The guy sure knows High Concept Sci-Fi, but he was wrong to think that the "human" factor needed to be filtered out, which is why Enterprise was so bland.
 
His hi-concept episodes were always fun and, in conjunction with other writers, produced some Trek classics.

But he wasn't the man to take charge of the franchise.
 
Although he gained infamy in the declining era of Voyager and Enterprise for many real and imagined slights against Star Trek fandom, what was the general fan opinion of him in the better times of The Next Generation, when the franchise was at it's height? In my mind he reminds me exactly of Rob Liefeld, who was also initially very popular in the early to mid 1990s, but by the very late 1990s and early 2000s onwards both men were eternally damned down into the nethermost circles of Hell (reserved for child molestors and war criminals) by most self-respecting geeks the world over. But he did win a Hugo Award...

Yeah he pretty much sucked
 
I had no idea how hated he was by internet fans until I surfed the web. I've always enjoyed his stories. Most were usually high concept and very plot-driven but the the ideas were neat and the twists great. And while he might not have preferred character-driven stories he usually managed to incorporate some nice character moments in each of his stories whether the Susanna/Geordi moments in Identity Crisis, the banter in the teaser of Timescape, the interaction in the poker scenes or Bev/Picard in Cause and Effect. He was a mad genius with the Ode to Spot and he did some truly creepy stories. And I can't tell how brave and daring the idea of Cause and Effect was. In fact I don't remember anything attempted like it before. I even think Groundhog Day came out a little after this episode and shows like Supernatural, The X-Files and SG1 have done the repeating day story but never quite as well as C&E.
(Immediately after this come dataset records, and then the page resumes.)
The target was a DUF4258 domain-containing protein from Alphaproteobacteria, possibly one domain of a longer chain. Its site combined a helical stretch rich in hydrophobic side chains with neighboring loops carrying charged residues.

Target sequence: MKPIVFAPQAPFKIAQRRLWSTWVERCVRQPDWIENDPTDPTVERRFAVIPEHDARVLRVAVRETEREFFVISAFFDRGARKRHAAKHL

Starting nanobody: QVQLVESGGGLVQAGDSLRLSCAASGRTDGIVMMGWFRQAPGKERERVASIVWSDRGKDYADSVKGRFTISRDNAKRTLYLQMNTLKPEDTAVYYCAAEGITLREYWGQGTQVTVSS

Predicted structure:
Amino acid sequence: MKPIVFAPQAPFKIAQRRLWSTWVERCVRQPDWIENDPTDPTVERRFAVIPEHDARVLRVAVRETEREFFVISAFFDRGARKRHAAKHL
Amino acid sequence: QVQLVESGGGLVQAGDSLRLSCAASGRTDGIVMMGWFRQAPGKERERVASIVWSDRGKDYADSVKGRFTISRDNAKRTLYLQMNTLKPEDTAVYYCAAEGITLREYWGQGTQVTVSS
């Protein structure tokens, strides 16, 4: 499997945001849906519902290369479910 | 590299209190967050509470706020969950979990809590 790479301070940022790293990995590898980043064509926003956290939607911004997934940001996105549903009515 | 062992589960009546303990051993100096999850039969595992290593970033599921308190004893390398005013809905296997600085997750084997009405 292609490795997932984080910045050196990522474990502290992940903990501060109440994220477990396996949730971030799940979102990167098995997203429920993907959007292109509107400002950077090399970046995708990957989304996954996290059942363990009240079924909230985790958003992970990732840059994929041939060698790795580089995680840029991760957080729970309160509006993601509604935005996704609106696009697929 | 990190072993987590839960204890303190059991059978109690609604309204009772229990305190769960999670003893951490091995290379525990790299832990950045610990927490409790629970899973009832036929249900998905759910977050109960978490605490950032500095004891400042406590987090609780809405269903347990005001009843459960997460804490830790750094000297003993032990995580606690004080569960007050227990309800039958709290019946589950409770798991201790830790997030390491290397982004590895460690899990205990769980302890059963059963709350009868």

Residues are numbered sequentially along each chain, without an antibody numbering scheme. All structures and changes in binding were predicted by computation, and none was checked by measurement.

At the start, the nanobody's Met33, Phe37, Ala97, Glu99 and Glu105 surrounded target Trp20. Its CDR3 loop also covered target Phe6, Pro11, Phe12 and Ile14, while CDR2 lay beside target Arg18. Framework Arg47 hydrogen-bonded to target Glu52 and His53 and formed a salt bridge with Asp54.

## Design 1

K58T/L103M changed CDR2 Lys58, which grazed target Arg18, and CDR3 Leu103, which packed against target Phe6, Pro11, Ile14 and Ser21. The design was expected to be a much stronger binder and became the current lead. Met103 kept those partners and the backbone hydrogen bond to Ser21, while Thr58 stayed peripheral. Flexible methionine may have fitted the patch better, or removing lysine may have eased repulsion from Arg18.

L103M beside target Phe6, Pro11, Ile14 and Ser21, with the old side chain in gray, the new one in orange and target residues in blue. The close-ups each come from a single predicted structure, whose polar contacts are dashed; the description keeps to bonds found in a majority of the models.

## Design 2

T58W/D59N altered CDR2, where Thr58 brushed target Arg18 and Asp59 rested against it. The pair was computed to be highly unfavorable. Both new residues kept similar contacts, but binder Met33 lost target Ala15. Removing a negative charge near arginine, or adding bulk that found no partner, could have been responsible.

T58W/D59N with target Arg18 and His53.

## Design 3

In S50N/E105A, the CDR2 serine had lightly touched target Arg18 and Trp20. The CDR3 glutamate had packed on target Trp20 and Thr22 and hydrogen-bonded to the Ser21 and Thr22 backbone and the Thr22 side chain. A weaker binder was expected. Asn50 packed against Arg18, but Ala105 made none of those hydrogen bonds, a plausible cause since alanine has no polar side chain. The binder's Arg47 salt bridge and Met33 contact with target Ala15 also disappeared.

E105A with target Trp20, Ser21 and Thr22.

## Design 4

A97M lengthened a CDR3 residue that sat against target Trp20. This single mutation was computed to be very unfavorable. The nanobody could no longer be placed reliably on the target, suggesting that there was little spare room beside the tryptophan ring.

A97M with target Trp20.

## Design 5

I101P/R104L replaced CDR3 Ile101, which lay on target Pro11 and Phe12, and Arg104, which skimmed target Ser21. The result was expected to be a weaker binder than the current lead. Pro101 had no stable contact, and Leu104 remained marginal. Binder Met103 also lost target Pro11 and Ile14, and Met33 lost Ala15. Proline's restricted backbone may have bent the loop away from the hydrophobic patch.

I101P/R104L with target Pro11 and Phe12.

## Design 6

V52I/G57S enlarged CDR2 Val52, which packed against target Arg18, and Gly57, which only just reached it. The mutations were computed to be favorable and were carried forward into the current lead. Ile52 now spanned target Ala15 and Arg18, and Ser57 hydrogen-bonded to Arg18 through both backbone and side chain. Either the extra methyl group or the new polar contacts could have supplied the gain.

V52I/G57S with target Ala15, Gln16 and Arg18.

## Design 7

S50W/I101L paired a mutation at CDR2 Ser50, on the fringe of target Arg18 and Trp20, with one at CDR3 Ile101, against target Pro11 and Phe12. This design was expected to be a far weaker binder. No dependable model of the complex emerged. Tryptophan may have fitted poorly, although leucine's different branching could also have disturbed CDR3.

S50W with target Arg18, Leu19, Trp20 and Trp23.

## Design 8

I pretty much enjoyed all of his TNG efforts.

Identity Crisis-good
The Game-good
Power Play-good
Cause and Effect-excellent
Imaginary Friend-decent
Schisms-good
Fistful of Datas-good
Frame of Mind-good
Timescape-great
Phantasms-good
Parallels-great
Sub Rosa-decent
Genesis-good
All Good Things-excellent
Timescape-great

He along with Moore were my two favorite TNG scribes.

And on VOY Braga didn't do too bad with shows like Cathexis, Deadlock, Flashback, Distant Orign, Prey, Scorpion, Year of Hell, Dark Frontier, Night, Timeless.

Are you kidding
 
Sub Rosa-decent

This part fo your post fills me with some incredulity.
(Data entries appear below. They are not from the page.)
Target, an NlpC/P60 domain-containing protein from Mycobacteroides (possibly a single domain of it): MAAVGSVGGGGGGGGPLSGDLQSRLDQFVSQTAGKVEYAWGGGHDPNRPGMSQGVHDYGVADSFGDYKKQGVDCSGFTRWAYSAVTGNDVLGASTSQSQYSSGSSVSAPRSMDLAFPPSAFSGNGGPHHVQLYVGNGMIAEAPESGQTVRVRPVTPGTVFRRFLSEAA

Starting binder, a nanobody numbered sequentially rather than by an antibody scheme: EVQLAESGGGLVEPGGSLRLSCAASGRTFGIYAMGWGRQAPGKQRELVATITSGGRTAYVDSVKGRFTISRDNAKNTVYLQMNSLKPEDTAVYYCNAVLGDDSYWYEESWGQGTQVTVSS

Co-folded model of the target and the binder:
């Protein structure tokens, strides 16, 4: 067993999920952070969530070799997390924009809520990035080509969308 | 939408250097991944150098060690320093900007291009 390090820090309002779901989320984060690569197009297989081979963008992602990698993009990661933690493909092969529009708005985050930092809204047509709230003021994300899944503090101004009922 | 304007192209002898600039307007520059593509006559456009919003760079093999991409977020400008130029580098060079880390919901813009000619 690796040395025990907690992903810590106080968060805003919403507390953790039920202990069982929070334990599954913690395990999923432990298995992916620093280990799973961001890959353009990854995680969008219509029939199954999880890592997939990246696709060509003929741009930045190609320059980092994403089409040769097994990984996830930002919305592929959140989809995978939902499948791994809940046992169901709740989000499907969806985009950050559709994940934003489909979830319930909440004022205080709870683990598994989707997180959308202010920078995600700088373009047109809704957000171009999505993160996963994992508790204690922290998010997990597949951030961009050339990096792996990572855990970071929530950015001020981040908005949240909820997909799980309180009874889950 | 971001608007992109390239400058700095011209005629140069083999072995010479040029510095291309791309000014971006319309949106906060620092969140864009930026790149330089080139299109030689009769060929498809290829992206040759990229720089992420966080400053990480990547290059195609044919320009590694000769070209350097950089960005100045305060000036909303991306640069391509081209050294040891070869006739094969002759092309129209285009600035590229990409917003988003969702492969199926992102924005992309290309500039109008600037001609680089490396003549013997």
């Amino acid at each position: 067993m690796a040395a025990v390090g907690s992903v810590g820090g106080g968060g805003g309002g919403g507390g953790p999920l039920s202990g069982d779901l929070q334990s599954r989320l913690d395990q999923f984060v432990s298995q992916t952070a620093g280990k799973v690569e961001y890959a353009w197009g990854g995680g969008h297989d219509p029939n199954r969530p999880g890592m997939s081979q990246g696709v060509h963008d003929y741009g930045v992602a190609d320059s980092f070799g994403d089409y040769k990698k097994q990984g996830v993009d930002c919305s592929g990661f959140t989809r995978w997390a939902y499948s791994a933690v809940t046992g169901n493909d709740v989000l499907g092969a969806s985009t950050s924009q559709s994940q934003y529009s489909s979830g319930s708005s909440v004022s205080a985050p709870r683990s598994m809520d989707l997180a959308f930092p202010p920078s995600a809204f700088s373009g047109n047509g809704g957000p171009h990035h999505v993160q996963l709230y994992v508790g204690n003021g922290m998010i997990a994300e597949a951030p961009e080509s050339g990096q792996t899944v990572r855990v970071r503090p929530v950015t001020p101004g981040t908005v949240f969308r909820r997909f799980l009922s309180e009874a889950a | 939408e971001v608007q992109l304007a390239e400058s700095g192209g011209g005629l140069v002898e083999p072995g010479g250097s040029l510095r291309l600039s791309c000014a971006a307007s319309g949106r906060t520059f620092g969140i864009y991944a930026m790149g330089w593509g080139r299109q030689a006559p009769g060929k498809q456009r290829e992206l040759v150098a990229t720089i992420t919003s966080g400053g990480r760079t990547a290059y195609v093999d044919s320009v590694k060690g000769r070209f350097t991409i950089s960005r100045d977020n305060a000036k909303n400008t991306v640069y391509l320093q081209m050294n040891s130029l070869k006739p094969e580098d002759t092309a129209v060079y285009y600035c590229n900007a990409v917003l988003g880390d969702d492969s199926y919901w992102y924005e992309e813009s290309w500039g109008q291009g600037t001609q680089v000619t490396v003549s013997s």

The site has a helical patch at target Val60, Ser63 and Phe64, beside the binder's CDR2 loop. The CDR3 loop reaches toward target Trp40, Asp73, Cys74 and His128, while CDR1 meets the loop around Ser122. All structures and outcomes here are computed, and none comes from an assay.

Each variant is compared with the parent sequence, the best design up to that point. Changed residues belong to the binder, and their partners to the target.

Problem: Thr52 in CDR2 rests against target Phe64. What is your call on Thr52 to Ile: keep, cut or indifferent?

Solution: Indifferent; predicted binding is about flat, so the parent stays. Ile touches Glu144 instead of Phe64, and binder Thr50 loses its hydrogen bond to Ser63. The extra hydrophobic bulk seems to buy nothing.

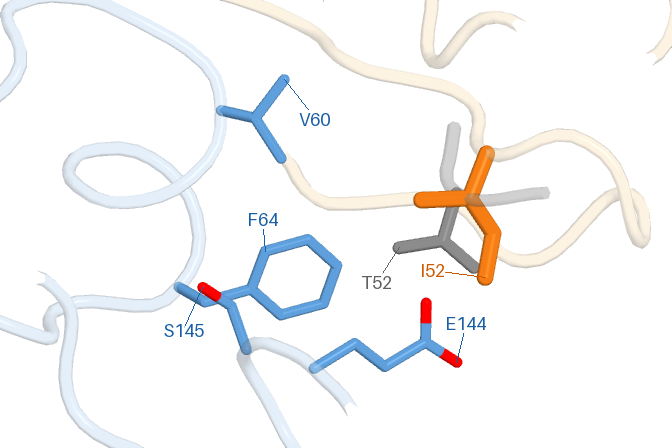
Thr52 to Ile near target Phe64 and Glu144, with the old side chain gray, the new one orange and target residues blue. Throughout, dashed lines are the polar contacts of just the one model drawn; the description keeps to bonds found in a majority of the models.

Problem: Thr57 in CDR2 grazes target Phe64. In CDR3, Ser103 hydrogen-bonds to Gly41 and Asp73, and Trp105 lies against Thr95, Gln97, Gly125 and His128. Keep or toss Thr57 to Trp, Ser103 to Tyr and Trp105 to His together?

Beverly gets off with a candle while reading her grandmother's sex diaries? I think the best word to describe Sub Rosa would be indecent.
Sub Rosa is far from TNG or Trek's best but I enjoyed the atomsphere, the idea of an alien race recreating Scotland and some of the Picard/Bev and Troi/Beverly interactions. But in a season that gave us Force of Nature, Masks, Homeward, Eye of the Beholder, Emergence I find it diverting.